**Activity**
Within the lines below, the span from the line with "Binder Met18 touches" to the line with "## Round 4: positions 22, 56 and 59", both ends included, is to be reproduced exactly, with pictures omitted.

[Records from a data source]
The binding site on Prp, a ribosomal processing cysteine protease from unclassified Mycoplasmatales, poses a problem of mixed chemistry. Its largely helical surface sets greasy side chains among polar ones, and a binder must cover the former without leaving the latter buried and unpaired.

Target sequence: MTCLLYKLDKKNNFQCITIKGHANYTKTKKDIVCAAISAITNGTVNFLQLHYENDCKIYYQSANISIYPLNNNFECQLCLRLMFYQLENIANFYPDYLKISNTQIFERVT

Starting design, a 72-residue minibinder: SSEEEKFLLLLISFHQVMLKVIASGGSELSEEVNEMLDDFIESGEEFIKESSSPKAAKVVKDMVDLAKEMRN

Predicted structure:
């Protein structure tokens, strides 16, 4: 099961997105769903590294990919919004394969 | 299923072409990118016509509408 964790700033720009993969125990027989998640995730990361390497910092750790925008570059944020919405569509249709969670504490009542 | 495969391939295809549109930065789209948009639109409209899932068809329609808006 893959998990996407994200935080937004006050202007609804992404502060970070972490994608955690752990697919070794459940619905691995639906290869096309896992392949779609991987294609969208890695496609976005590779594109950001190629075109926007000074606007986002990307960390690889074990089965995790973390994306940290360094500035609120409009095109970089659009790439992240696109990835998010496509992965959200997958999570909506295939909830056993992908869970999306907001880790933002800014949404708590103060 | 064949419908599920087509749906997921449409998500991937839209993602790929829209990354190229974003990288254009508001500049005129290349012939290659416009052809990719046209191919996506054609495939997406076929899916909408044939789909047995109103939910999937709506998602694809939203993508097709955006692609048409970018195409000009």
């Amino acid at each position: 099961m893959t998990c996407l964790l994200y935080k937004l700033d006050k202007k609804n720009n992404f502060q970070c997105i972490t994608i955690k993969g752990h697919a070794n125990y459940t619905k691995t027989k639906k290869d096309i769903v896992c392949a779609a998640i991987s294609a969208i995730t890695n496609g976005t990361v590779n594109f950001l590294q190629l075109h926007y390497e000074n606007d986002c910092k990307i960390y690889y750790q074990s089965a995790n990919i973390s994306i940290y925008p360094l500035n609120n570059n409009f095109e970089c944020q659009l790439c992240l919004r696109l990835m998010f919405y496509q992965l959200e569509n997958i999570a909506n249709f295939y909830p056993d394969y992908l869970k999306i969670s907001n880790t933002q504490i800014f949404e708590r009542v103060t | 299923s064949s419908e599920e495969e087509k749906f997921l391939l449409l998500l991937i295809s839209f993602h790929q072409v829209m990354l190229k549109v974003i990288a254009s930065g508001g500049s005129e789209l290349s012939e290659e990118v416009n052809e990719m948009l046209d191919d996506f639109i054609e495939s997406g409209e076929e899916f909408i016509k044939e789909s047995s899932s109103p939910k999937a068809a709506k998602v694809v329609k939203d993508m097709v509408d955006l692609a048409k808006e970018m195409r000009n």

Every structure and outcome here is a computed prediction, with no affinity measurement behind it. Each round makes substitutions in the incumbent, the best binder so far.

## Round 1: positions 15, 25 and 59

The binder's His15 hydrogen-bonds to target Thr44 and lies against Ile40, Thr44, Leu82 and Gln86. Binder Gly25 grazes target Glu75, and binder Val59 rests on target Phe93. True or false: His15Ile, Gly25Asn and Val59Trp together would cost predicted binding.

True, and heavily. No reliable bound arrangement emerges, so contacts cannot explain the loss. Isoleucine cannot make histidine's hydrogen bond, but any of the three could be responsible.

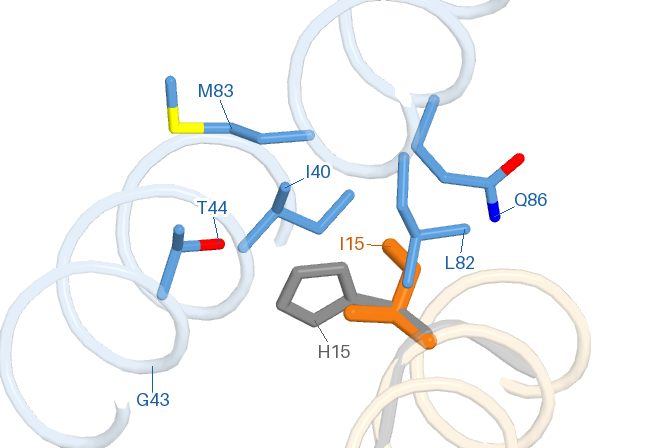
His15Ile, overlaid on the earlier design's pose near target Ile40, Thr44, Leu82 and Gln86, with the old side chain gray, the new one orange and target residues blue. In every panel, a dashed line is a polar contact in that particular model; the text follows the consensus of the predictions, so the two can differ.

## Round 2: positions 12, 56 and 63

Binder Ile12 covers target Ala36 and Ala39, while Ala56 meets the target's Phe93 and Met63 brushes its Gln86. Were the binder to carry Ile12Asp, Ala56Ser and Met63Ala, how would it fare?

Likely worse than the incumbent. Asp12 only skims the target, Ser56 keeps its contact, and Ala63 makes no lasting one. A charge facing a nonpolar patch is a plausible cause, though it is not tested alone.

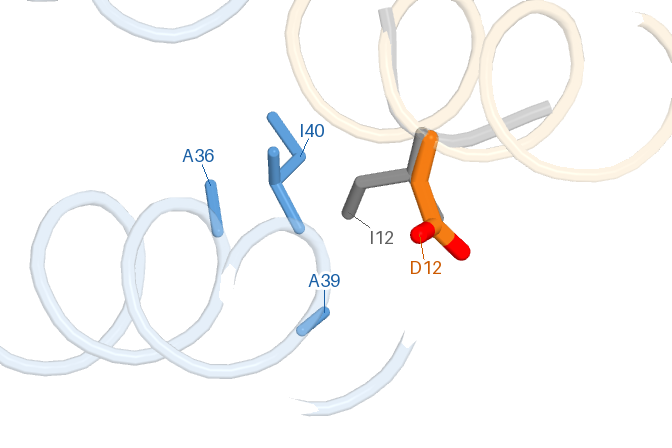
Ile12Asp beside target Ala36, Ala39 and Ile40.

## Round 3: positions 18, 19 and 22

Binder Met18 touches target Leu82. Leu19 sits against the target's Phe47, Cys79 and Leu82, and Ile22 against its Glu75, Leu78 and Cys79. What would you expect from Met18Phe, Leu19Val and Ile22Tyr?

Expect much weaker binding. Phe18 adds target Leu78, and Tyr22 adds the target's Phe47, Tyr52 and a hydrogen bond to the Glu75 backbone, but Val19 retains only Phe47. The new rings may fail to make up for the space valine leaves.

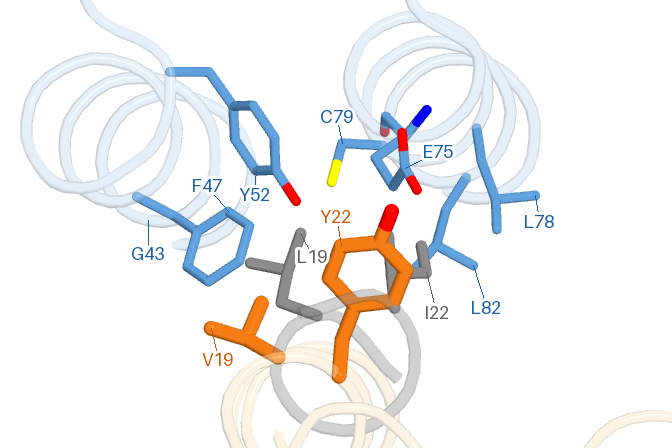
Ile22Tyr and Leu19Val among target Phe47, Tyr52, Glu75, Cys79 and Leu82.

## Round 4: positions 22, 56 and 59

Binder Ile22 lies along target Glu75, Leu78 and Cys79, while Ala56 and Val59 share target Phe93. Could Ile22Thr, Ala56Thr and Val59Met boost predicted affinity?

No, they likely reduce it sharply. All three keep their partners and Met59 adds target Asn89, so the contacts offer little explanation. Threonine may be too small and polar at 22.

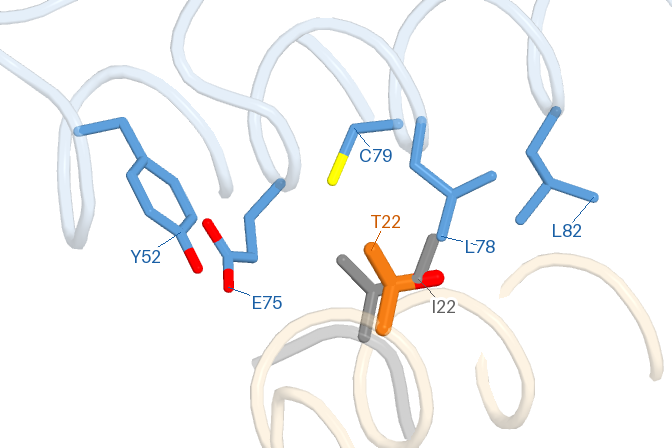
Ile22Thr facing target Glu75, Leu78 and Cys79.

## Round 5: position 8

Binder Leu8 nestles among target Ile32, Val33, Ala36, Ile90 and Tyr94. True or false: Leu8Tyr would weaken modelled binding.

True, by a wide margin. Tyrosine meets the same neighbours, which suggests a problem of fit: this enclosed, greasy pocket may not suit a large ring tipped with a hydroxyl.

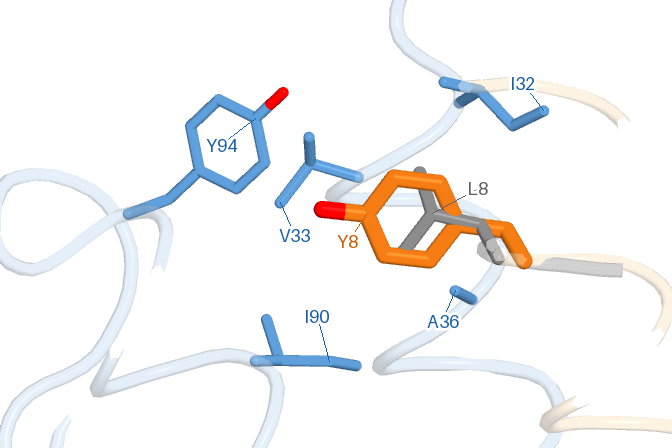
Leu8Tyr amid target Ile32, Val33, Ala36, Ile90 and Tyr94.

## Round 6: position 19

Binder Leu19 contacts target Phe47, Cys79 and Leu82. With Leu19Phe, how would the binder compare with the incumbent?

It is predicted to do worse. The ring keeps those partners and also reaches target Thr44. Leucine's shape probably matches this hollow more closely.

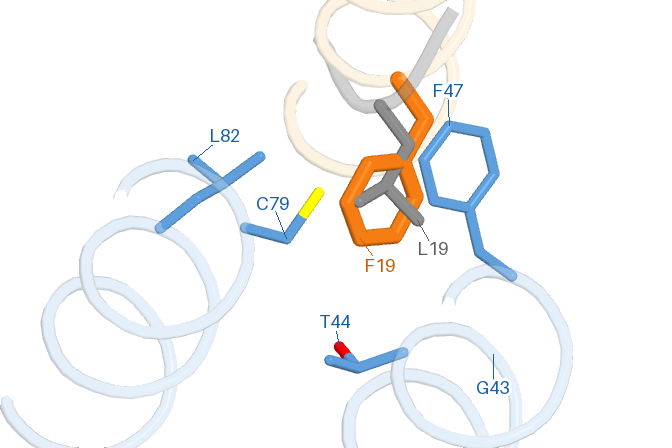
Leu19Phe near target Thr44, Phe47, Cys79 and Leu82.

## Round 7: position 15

**Response area**
Binder Met18 touches target Leu82. Leu19 sits against the target's Phe47, Cys79 and Leu82, and Ile22 against its Glu75, Leu78 and Cys79. What would you expect from Met18Phe, Leu19Val and Ile22Tyr?

Expect much weaker binding. Phe18 adds target Leu78, and Tyr22 adds the target's Phe47, Tyr52 and a hydrogen bond to the Glu75 backbone, but Val19 retains only Phe47. The new rings may fail to make up for the space valine leaves.

Ile22Tyr and Leu19Val among target Phe47, Tyr52, Glu75, Cys79 and Leu82.

## Round 4: positions 22, 56 and 59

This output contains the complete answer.